§ What the exercise asks
Please copy every line of the records below that holds the word "pose".
::::::::
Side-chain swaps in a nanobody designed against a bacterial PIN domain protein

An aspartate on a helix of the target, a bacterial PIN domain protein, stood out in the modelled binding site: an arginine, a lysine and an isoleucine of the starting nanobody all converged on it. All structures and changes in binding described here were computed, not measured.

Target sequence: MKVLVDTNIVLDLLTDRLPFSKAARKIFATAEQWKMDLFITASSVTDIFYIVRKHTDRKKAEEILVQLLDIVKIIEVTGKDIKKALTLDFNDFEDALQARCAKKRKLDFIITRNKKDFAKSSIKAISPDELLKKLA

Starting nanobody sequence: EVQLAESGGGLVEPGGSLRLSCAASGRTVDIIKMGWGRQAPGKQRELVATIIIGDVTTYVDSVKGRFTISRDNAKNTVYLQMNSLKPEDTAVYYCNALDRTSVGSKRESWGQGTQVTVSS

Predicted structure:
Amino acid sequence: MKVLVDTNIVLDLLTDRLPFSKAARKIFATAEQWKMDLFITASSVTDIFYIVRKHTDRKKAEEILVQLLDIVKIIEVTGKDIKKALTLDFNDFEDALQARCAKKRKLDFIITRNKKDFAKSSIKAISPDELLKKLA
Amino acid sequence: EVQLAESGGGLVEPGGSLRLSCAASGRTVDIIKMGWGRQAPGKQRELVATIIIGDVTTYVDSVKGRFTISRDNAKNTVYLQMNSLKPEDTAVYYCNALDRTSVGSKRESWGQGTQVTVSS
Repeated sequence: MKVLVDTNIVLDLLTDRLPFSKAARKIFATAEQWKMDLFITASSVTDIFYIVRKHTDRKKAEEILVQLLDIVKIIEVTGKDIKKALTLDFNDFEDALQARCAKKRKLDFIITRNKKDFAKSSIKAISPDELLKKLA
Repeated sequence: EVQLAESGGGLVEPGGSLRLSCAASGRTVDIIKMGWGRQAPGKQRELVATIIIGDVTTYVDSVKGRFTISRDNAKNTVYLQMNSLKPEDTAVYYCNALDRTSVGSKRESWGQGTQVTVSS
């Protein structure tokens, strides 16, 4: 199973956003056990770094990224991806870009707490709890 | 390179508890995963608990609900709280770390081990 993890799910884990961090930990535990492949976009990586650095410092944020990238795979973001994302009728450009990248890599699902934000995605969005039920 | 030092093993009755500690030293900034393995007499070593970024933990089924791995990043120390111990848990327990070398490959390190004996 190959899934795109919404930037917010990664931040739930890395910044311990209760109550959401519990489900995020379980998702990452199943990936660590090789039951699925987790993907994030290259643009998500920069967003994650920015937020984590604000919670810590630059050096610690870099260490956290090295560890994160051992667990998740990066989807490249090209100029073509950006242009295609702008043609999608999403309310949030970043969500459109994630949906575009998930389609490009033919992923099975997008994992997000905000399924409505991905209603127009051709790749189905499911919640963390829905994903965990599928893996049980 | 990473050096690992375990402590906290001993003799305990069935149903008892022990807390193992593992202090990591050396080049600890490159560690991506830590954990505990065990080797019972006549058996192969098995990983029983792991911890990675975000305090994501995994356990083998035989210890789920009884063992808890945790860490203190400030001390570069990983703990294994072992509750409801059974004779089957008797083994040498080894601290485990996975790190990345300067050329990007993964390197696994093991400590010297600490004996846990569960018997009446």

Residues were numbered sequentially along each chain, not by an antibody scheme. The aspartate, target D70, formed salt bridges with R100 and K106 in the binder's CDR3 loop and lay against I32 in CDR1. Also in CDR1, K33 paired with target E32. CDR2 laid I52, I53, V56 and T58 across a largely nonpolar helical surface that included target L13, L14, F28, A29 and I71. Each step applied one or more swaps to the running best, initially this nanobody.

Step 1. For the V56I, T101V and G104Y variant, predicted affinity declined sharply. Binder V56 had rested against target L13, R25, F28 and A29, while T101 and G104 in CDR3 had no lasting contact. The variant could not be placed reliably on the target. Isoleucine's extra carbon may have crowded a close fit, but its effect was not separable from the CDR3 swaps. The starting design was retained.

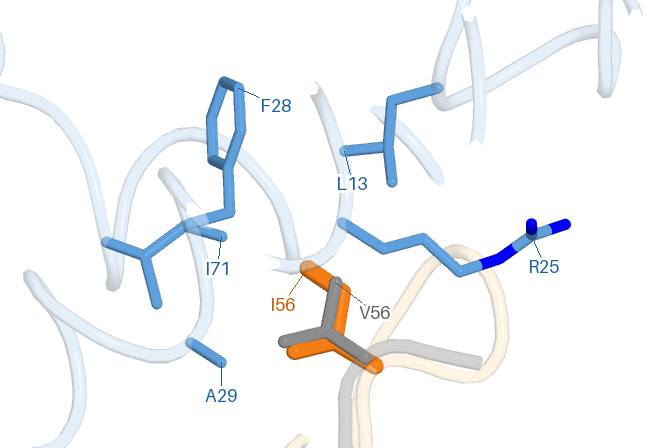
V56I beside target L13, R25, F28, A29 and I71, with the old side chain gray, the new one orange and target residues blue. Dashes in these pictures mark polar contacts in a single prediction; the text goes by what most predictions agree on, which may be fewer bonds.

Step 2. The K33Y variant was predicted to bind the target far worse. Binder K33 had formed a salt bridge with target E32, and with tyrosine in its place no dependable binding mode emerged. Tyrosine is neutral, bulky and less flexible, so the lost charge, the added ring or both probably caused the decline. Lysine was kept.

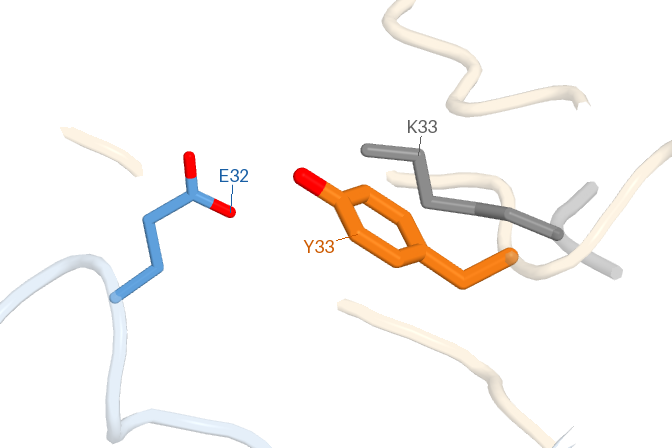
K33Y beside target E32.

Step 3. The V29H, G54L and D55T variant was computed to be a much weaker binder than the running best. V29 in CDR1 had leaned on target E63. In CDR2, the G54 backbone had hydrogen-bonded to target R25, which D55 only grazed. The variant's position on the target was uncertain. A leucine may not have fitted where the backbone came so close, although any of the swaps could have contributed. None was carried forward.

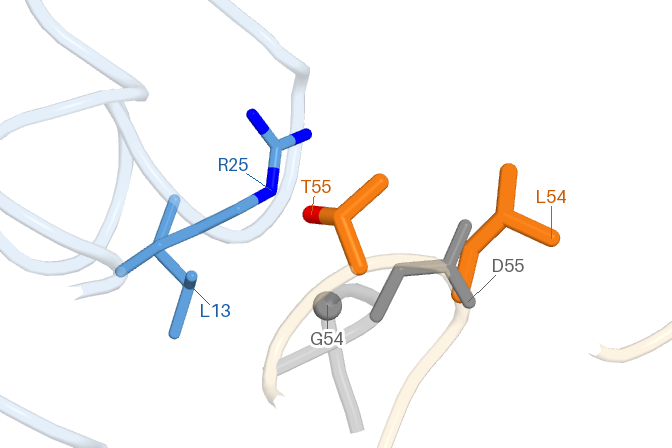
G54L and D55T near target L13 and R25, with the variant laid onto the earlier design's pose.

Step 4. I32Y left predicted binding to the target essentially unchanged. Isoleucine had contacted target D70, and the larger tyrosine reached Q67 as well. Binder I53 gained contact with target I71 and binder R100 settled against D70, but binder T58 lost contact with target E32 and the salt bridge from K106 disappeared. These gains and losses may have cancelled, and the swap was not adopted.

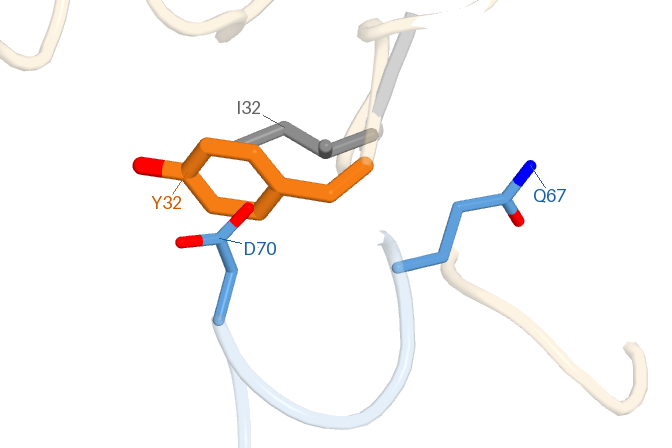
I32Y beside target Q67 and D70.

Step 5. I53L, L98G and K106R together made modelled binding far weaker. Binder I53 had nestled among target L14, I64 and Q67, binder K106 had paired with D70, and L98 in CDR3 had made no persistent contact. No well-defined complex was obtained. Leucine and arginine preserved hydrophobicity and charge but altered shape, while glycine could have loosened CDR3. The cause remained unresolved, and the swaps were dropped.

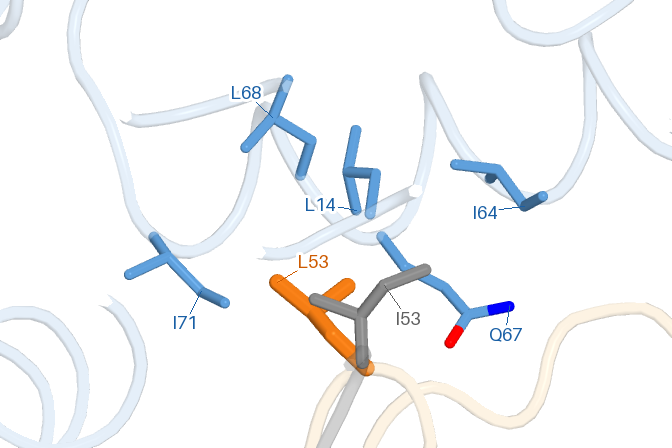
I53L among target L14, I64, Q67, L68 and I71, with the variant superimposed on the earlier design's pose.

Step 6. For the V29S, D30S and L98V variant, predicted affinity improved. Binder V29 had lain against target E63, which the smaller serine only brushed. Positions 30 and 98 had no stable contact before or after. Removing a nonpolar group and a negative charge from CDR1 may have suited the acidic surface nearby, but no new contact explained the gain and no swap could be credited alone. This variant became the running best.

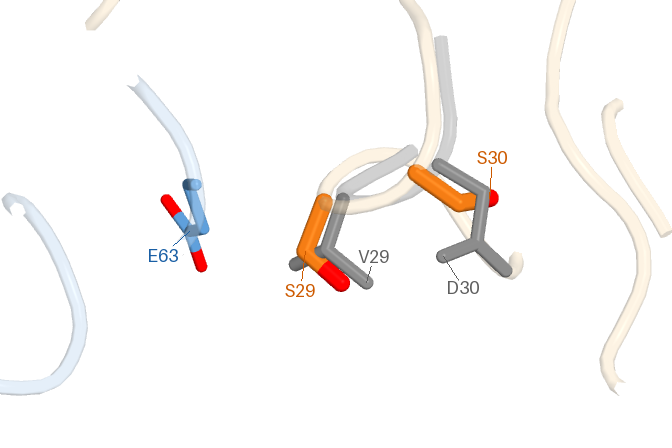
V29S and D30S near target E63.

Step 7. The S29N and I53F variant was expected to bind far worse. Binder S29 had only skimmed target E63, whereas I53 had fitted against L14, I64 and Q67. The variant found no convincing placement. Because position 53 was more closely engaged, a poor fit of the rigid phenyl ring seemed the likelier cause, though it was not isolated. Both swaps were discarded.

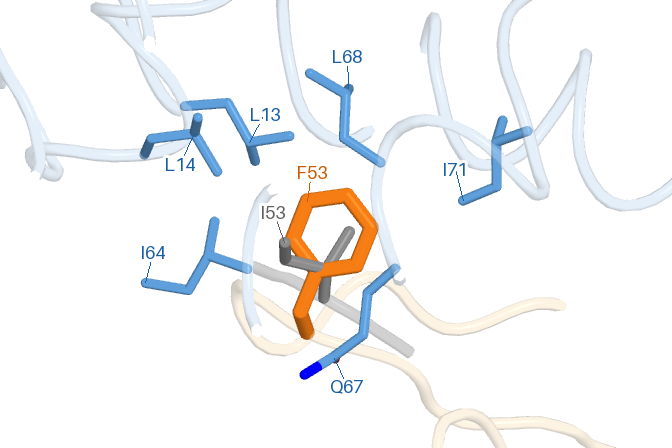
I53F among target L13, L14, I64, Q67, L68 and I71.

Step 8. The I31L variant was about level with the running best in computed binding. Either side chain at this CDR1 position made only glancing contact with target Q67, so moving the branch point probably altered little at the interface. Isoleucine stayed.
::::::::
§ Response box
G54L and D55T near target L13 and R25, with the variant laid onto the earlier design's pose.
I53L among target L14, I64, Q67, L68 and I71, with the variant superimposed on the earlier design's pose.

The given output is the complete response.